Ziprasidone outcome and tolerability: a practical clinical trial with plasma drug levels

Abstract

Introduction: The aim of this study was to evaluate clinical outcomes and the tolerability of ziprasidone in relation to its plasma levels.

Methods: Thirteen inpatients affected by schizophrenia were included in the study after an acute exacerbation phase. Ziprasidone monotherapy was administered for a period of eight weeks at a mean dose of 123.07+/-30.38 mg/day. Plasma concentrations were measured by high-performance liquid chromatography.

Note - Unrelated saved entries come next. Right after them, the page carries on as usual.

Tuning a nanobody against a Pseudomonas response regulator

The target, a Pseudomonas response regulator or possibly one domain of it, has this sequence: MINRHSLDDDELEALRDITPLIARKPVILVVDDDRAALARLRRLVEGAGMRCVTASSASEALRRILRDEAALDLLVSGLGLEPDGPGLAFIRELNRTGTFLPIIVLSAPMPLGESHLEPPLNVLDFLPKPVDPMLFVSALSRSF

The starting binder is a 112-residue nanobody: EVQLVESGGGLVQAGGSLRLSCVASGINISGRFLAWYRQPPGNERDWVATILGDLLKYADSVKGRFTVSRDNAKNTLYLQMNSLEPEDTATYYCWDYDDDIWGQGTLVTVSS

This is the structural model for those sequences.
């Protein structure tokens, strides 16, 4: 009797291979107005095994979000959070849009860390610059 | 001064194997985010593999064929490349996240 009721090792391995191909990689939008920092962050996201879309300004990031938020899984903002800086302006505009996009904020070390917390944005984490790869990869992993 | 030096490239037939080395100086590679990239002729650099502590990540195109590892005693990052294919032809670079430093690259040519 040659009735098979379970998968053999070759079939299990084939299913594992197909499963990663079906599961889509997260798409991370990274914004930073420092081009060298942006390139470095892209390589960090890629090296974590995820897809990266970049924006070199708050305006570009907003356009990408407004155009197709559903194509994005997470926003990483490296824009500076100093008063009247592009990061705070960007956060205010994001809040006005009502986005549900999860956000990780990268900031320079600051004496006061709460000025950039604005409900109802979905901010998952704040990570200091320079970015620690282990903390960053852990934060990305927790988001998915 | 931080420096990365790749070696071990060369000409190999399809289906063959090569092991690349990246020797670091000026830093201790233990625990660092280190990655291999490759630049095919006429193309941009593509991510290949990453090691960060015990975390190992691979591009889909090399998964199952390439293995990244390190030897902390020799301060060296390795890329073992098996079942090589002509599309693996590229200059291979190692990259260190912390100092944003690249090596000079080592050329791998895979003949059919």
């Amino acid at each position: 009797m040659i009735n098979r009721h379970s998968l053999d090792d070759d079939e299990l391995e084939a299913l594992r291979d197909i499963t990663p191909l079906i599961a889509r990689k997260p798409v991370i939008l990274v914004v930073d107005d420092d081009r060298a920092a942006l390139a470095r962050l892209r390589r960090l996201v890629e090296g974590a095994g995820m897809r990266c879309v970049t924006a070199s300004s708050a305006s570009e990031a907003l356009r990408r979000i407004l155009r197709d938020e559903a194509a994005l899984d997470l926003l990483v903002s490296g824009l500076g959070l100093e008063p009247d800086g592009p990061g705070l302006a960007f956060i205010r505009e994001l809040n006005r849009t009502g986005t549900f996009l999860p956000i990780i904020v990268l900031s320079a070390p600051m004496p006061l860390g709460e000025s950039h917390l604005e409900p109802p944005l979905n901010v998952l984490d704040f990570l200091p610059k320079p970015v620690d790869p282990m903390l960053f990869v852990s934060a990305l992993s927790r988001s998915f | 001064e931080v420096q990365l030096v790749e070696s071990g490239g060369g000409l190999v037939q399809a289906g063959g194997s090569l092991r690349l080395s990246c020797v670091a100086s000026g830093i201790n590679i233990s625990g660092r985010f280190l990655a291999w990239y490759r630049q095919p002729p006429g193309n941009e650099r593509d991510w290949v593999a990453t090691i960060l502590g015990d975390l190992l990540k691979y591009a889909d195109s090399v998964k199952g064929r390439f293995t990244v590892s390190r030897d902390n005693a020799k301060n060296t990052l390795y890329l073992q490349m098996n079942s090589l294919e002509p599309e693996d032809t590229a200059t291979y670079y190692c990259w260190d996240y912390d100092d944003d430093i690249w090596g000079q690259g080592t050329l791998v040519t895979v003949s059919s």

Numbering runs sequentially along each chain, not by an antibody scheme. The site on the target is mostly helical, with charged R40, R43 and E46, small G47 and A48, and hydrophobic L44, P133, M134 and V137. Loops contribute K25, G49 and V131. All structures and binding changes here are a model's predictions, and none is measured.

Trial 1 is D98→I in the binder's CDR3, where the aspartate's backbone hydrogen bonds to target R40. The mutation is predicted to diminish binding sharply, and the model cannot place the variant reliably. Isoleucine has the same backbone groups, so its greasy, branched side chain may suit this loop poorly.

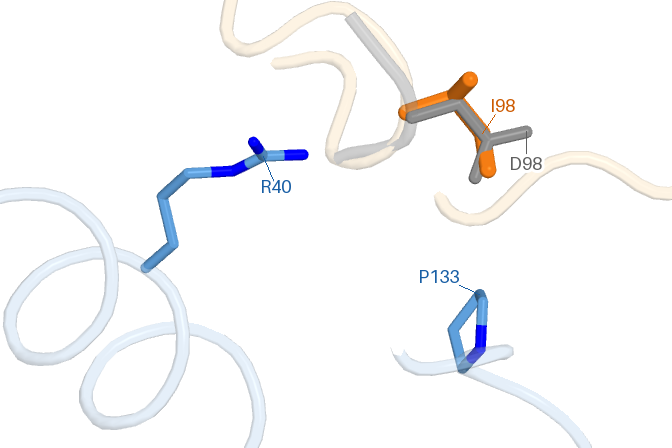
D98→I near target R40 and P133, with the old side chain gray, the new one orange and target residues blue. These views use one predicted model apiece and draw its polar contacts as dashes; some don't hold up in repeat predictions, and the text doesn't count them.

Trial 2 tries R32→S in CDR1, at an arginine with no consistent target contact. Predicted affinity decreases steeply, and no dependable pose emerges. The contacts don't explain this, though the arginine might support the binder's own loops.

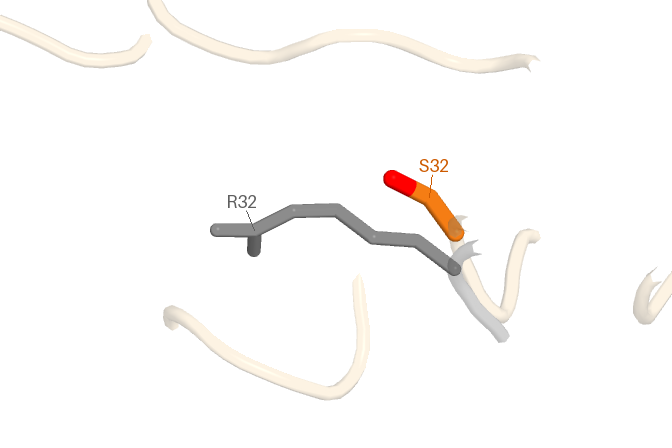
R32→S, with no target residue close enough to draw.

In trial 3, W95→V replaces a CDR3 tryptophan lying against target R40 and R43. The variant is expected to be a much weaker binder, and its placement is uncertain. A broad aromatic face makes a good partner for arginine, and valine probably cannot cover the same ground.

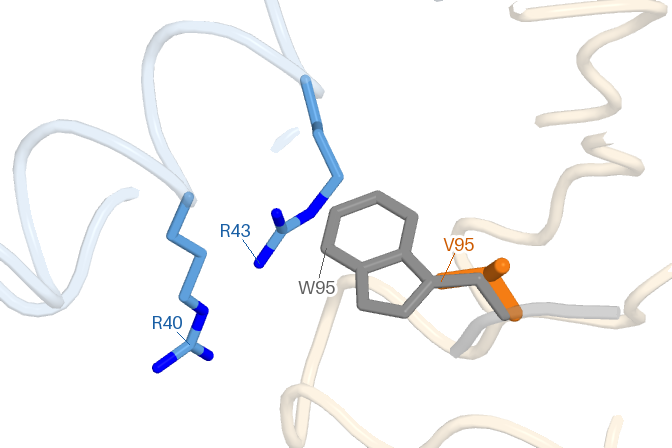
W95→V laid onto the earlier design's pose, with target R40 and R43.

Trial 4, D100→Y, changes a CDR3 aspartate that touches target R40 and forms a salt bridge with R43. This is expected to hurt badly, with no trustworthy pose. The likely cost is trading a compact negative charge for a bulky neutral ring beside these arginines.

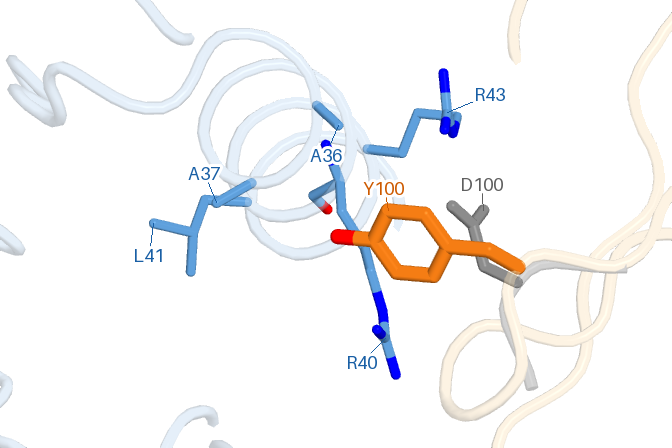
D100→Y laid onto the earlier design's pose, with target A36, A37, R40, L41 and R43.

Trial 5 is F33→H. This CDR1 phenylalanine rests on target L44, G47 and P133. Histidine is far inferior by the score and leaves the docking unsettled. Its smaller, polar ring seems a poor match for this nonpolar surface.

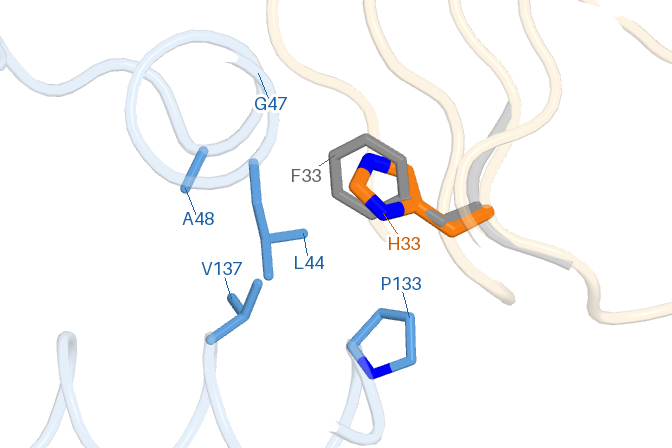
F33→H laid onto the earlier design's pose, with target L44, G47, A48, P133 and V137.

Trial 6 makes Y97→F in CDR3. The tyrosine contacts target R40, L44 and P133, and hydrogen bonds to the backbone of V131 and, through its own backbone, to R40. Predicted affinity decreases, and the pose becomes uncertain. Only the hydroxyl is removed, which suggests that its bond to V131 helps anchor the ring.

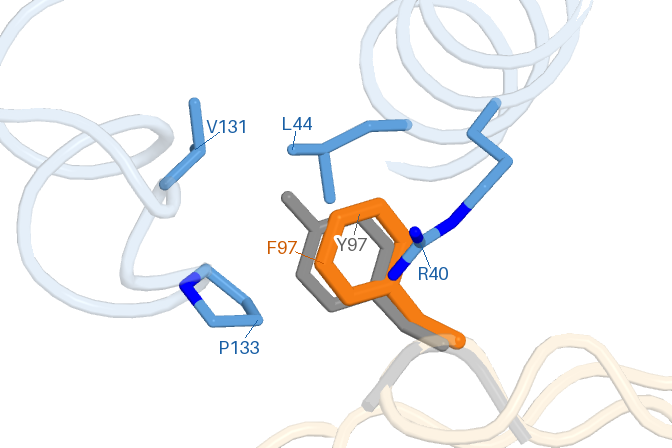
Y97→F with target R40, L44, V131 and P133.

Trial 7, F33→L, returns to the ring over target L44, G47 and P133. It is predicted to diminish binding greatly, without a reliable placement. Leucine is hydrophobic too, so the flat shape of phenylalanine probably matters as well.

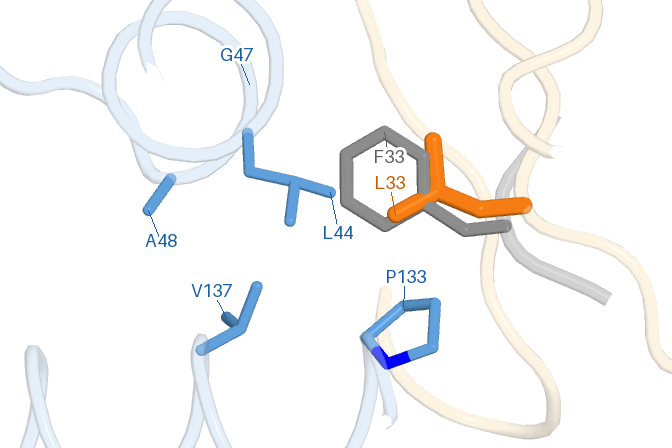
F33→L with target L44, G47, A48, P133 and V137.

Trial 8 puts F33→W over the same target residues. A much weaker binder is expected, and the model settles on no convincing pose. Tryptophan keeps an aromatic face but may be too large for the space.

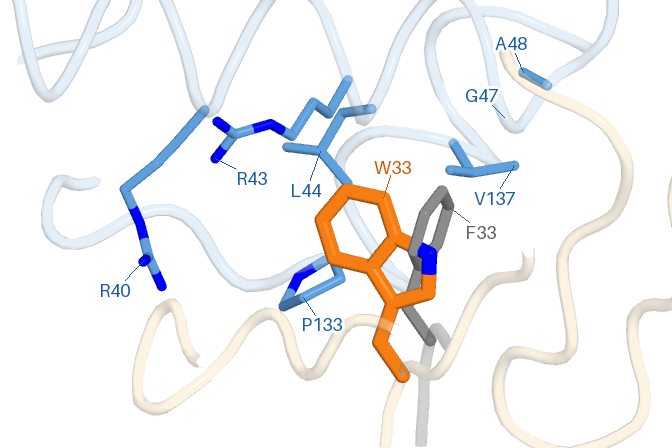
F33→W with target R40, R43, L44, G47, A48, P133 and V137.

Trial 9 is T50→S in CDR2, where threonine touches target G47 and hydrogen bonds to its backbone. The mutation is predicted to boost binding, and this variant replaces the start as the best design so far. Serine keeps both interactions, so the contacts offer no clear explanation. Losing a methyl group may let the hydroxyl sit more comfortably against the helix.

Results: Nine patients completed the study. A significant clinical improvement was observed, especially in negative symptoms ( P<0.05), and there was a significant improvement in extrapyramidal symptoms ( P<0.01). Clinical laboratory tests, such as ECG and weight, did not significantly change from baseline. Plasma ziprasidone levels ranged from 20 ng/mL to 160 ng/mL (mean: 75.8 ng/mL) and were significantly related to the improvement in negative symptoms.

Discussion: The study showed that ziprasidone was effective and tolerable, that use of ziprasidone was characterized by an absence of extrapyramidal symptoms and weight gain, and that no alterations in clinical laboratory tests occurred. The findings suggest a relationship between plasma levels and the clinical response to negative symptoms of schizophrenia.